Un viernes al mediodía, al volver a casa después del trabajo pasé por el supermercado para comprar dos cosas que hacían falta para la comida. Compré y fui a casa a comer.
A media tarde salí con mi hermana a hacer la compra semanal, y me di cuenta de que no llevaba el monederito rojo en el que llevo el dinero, la tarjeta del banco, la tarjeta sanitaria y el documento nacional de identidad.
Volví a casa y estuve buscando mucho por toda la casa, y también por casa de mi sobrina, que vive en el mismo edificio que yo, y donde había estado antes de salir a comprar. Ella y sus hijos (todos muy pequeños) estuvieron buscando… todo sin éxito.

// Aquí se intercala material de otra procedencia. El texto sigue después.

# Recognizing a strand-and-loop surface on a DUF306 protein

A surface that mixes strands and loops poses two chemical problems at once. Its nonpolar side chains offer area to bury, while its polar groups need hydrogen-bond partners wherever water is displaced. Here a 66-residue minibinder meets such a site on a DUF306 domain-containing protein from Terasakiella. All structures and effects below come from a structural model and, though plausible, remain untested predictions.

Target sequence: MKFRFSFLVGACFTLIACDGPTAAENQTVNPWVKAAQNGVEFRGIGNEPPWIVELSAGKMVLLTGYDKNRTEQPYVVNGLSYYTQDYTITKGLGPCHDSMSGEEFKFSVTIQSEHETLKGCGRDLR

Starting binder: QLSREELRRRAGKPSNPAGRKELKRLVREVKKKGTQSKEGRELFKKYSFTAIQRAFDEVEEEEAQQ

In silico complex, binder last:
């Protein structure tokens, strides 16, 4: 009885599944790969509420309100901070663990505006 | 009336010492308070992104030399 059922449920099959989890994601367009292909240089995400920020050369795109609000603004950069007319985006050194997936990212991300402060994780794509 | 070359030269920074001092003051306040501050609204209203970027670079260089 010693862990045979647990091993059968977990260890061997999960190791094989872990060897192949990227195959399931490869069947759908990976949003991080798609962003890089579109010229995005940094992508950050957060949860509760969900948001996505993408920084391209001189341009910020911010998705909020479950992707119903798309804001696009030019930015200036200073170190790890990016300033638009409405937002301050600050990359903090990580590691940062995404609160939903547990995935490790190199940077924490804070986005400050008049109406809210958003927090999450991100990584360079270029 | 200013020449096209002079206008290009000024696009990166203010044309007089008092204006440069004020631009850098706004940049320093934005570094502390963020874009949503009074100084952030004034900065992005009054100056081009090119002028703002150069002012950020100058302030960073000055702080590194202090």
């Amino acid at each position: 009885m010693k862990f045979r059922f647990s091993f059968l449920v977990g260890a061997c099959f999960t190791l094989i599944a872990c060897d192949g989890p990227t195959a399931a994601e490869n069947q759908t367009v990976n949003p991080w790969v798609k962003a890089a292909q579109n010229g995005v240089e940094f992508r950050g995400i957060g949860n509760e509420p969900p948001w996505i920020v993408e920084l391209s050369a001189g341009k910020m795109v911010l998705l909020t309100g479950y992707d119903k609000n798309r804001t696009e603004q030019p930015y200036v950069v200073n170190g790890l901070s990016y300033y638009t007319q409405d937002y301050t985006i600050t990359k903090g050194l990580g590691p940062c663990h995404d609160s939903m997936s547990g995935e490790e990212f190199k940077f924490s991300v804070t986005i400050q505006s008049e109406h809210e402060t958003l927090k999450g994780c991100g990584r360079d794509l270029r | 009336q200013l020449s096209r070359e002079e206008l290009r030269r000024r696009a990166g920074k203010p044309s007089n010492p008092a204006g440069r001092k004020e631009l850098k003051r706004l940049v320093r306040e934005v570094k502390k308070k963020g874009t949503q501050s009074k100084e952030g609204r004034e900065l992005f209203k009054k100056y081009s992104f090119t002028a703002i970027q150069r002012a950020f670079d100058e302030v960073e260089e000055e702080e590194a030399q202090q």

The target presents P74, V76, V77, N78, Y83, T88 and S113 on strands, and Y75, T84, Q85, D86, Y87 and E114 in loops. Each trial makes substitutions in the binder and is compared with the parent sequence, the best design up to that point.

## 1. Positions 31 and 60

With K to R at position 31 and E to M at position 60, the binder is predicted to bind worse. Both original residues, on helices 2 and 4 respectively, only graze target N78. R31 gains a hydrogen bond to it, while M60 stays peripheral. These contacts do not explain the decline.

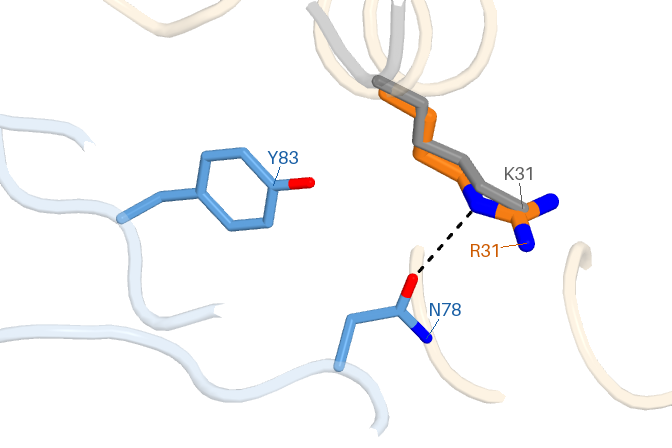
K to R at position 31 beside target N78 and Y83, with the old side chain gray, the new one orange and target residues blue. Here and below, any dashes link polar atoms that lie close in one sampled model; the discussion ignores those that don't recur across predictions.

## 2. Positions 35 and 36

Entonces me puse a pedirle a Don José María que, por favor, encontrara el monederito rojo con todos los documentos.
Así pasé el viernes por la tarde, sábado, domingo, lunes, y el martes por la mañana recibo una llamada del banco diciéndome que allí estaba una señora que había encontrado algo mío; yo enseguida le dije: “mi monederito rojo”, y me dijo que sí, así era. Me dijo el nombre de la señora, que lo tenía en su tienda, en tal dirección…y me dio el número de teléfono de la señora. Me puse tan contenta, que lo primero que hice fue entrar a una Iglesia a dar gracias por la evidencia del favor que me había hecho Don José María!
Por la tarde llamé a la señora, y se puso su hijo pero me dijo que podía pasar por la tienda en el horario comercial.
Fui a la tienda, con unos bombones en agradecimiento, pero tampoco estaba la propietaria y me atendió una dependienta. Le dije que iba a recoger un monederito rojo que habían encontrado y le pregunté cómo había ido a parar a su tienda (que estaba en la acera de enfrente al supermercado al que había ido al mediodía). Ella me dijo que lo encontró un chico y se lo entregó a ellas.
El monederito estaba intacto, tenia todo, hasta las moneditas, la lotería primitiva, las tarjetas…
Le agradecí mucho a la señora que me atendió, le entregué los bombones que les llevaba, y también le entregué una estampa de Don José María, le expliqué que cuando me di cuenta de que había perdido el monederito, le pedí a él que lo encontrara intacto, y así fue, y quería que ella lo conociese y le pudiese pedir favores también.